Photons = Tokens: The Physics of AI and the Economics of Knowledge

Abstract

Debates about artificial intelligence capabilities and risks are often conducted without quantitative grounding. This paper applies the methodology of MacKay (2009) -- who reframed energy policy as arithmetic -- to the economy of AI computation. We define the token, the elementary unit of large language model input and output, as a physical quantity with measurable thermodynamic cost. Using Landauer's principle, Shannon's channel capacity, and current infrastructure data, we construct a supply-and-demand balance sheet for global token production.
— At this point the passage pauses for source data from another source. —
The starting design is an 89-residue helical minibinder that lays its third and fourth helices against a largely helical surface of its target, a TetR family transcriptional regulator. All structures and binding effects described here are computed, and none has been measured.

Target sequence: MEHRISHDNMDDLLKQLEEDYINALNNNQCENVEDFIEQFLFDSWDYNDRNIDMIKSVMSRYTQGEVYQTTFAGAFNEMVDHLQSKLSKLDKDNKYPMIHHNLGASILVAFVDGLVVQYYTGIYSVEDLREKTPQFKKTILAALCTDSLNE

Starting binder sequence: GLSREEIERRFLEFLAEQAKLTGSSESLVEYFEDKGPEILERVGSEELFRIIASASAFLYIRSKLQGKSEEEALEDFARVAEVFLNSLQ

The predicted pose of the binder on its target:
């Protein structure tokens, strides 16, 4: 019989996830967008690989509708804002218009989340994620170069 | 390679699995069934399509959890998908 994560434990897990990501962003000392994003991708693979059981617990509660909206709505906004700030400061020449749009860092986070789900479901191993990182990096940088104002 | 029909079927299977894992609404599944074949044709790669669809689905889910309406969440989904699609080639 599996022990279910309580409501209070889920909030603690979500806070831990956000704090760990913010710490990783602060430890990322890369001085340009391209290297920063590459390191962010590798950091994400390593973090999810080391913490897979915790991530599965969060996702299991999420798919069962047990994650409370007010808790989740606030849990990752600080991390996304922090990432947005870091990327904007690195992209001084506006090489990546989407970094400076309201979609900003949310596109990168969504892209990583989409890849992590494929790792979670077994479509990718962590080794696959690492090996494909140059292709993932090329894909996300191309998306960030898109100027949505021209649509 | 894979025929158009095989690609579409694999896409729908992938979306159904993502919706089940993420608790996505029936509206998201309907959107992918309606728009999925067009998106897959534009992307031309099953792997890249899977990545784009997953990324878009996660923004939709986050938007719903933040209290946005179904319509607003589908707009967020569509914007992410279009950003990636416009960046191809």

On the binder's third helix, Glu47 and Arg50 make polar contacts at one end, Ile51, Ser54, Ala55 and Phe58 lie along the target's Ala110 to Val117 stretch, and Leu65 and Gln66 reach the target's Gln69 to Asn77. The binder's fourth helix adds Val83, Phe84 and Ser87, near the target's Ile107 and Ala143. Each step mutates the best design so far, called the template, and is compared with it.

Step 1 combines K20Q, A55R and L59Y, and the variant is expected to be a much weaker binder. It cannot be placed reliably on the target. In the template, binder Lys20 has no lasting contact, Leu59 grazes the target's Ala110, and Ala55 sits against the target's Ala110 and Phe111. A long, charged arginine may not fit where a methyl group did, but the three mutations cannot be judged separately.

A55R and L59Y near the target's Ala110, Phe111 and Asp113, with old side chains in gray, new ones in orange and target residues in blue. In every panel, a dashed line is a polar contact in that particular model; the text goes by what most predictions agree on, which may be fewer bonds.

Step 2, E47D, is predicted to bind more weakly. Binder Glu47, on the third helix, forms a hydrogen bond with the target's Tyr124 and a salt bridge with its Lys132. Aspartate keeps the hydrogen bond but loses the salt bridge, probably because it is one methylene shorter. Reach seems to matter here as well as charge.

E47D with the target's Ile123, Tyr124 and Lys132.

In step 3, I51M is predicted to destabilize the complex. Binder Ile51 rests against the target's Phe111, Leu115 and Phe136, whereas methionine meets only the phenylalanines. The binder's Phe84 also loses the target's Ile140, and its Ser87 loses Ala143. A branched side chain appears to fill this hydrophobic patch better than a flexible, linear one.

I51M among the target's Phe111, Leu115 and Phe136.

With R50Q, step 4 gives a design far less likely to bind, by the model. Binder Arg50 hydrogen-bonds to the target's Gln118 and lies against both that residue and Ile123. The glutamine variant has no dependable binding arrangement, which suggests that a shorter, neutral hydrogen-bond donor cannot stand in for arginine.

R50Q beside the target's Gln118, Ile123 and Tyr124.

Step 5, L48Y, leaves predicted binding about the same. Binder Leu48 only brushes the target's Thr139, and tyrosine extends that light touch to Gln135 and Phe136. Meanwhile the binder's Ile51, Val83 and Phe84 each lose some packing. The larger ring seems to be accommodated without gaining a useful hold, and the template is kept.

We then derive a finite question budget: the number of meaningful queries humanity can direct at AI systems under physical, information-theoretic, and economic constraints. We apply Coase's theory of the firm and the durable-goods monopoly problem to the AI value chain -- from photon to atom to chip to power to token to question -- to identify where economic value concentrates and where regulatory intervention is warranted. We argue that the expansion of the token budget does not resolve a deeper constraint: under structural uncertainty, the decisive variable is not how many questions can be answered but which questions are worth asking -- a problem of agency and direction that computation alone cannot solve. We connect limits of measurement in the token economy to a structural parallel between Goodhart's law and the Heisenberg uncertainty principle, and to Arrow's impossibility result for efficient information pricing. The framework yields order-of-magnitude estimates that discipline policy discussion: at current efficiency, the projected 2028 US AI energy allocation of 326~TWh could support roughly 6.5 × 1017 tokens per year, or 225,000 tokens per person per day -- more than three orders of magnitude above estimated mid-2024 utilization.